More than twenty years following he came to power and following all the wars and repression he imposed on the Russians, what is responsible for the consensus Putin still enjoys?
I don’t know why and I can’t tell you the deeper reasons, but for many Russians it is almost impossible to feel independent, to perceive themselves first and foremost as individuals. They need to feel that they are part of something bigger, more important. I think of my father, who I talk regarding in the book. He needs to express his trust in something that he considers relevant, meaningful. He doesn’t want to feel different or just an individual with his own particular path. Russia is huge, from Moscow to Vladivostok it takes eight hours by plane, but there is only one language, there are no dialects and the same can almost be said for the cuisine, apart from the fact that there are no regional dishes in the Caucasus or Tatarstan , when in Italy it is enough to travel one hundred kilometers and everything changes. Let’s say that Russians don’t know how to live together being different: to live together we must be at least in many respects the same. Thus, Ukrainians who are different implicitly also become enemies. I think all of this is a legacy of the Gulag era when people and communities were forcibly displaced or forced to give up any specificity.

She tells of how the war has also divided affections in Russia, starting with what happened between her and her father. How deep is this division?
I can’t say what those who live in small towns or in the countryside think, but in Moscow this division is palpable, it runs through families, affections, every bond. Here now there is a new way of saying that illustrates the situation well: “I called my mother, but I spoke to the TV”. And it really is. I talk to my father and he replies with propaganda words, as if he didn’t even recognize me. And this is not an isolated case.

Alongside the account of the pain and losses that the Russian invasion has inflicted on the Ukrainian population, you describe many examples of individual, spontaneous, but also organized solidarity towards the refugees who have registered, and sometimes even in Russia, at least at the beginning Of the war.
I think it all has to do with what I said at the beginning: these are people who felt, as I felt too, that they had to do something because the very idea of ​​this war was unbearable.
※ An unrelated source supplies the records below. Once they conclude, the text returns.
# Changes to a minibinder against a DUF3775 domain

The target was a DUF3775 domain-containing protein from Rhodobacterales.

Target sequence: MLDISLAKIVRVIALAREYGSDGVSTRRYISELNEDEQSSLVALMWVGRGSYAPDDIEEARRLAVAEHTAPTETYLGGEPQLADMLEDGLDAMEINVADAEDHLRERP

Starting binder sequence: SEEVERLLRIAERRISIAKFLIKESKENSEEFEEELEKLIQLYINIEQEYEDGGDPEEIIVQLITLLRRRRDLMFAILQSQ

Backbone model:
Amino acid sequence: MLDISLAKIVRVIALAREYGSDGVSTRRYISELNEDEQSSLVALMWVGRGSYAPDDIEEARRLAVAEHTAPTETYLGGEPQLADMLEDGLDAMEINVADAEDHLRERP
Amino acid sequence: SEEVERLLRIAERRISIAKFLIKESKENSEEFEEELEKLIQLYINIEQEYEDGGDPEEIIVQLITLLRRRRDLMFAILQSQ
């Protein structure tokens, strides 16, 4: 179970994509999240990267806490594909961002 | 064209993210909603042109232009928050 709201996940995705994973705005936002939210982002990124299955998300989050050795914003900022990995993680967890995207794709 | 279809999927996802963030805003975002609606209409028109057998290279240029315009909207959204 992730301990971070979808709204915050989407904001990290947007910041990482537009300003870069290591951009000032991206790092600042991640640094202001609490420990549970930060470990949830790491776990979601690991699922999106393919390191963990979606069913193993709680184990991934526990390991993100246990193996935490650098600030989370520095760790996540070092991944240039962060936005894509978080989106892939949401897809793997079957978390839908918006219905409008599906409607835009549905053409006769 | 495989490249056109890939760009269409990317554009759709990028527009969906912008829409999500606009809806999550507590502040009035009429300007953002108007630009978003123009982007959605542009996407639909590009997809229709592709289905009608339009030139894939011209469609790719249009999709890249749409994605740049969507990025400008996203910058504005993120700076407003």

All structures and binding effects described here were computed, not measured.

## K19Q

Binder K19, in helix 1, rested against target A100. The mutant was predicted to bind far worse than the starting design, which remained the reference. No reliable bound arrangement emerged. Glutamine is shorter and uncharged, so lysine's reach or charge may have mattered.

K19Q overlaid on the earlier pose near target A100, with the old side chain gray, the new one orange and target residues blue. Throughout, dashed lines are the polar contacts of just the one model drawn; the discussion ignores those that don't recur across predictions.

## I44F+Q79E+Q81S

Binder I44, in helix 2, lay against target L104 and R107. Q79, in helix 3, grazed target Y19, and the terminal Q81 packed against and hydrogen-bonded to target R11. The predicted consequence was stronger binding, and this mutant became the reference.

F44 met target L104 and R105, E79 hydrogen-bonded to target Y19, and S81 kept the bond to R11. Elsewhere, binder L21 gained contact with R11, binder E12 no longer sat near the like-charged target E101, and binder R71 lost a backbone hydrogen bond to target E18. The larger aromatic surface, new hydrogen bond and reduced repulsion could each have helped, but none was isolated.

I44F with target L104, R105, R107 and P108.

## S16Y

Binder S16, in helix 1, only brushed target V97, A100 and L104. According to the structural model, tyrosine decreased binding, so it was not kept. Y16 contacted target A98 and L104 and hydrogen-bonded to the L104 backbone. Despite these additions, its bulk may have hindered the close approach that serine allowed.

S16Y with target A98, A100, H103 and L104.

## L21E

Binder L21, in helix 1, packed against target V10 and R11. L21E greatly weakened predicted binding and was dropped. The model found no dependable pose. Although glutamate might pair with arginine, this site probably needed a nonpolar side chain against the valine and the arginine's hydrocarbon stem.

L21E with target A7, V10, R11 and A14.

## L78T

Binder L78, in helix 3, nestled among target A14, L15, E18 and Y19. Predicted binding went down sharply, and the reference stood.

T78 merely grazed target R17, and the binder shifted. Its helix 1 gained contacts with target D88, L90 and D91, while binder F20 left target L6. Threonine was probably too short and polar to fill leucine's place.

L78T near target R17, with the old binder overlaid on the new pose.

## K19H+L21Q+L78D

For this reason, many forms of solidarity started immediately: there are those who welcomed the refugees, those who hosted them, those who bought them tickets to reach the destinations they had chosen, for example the Baltic countries. For normal people, doing all this, concretely expressing this solidarity was the only way to survive in the midst of a society, the Russian one which instead seems to have gone completely mad. Sure, it’s not as dangerous as fighting alongside the Ukrainians, but at least it doesn’t make you feel like shit.

He left Moscow when he realized that this book might not be published in his country. Now how do you see the future of Russia?
I believe that Putin will lose the war in Ukraine and that once that happens Russia may be heading towards a season of civil war. In the country there already exists a private army, Prigozhin’s Wagner, and a local one, Kadyrov’s Chechen army, and following the defeat many in Russia understand that the idea of ​​reviving the USSR doesn’t work, similar forces will multiply. we will see the appearance of Gazprom’s army and that of Rosneft: all once morest all and in addition some of the contenders will be able to have atomic weapons. A real disaster that I can’t even imagine. But it is certain that as long as Putin and his regime remain, I will not return to my country.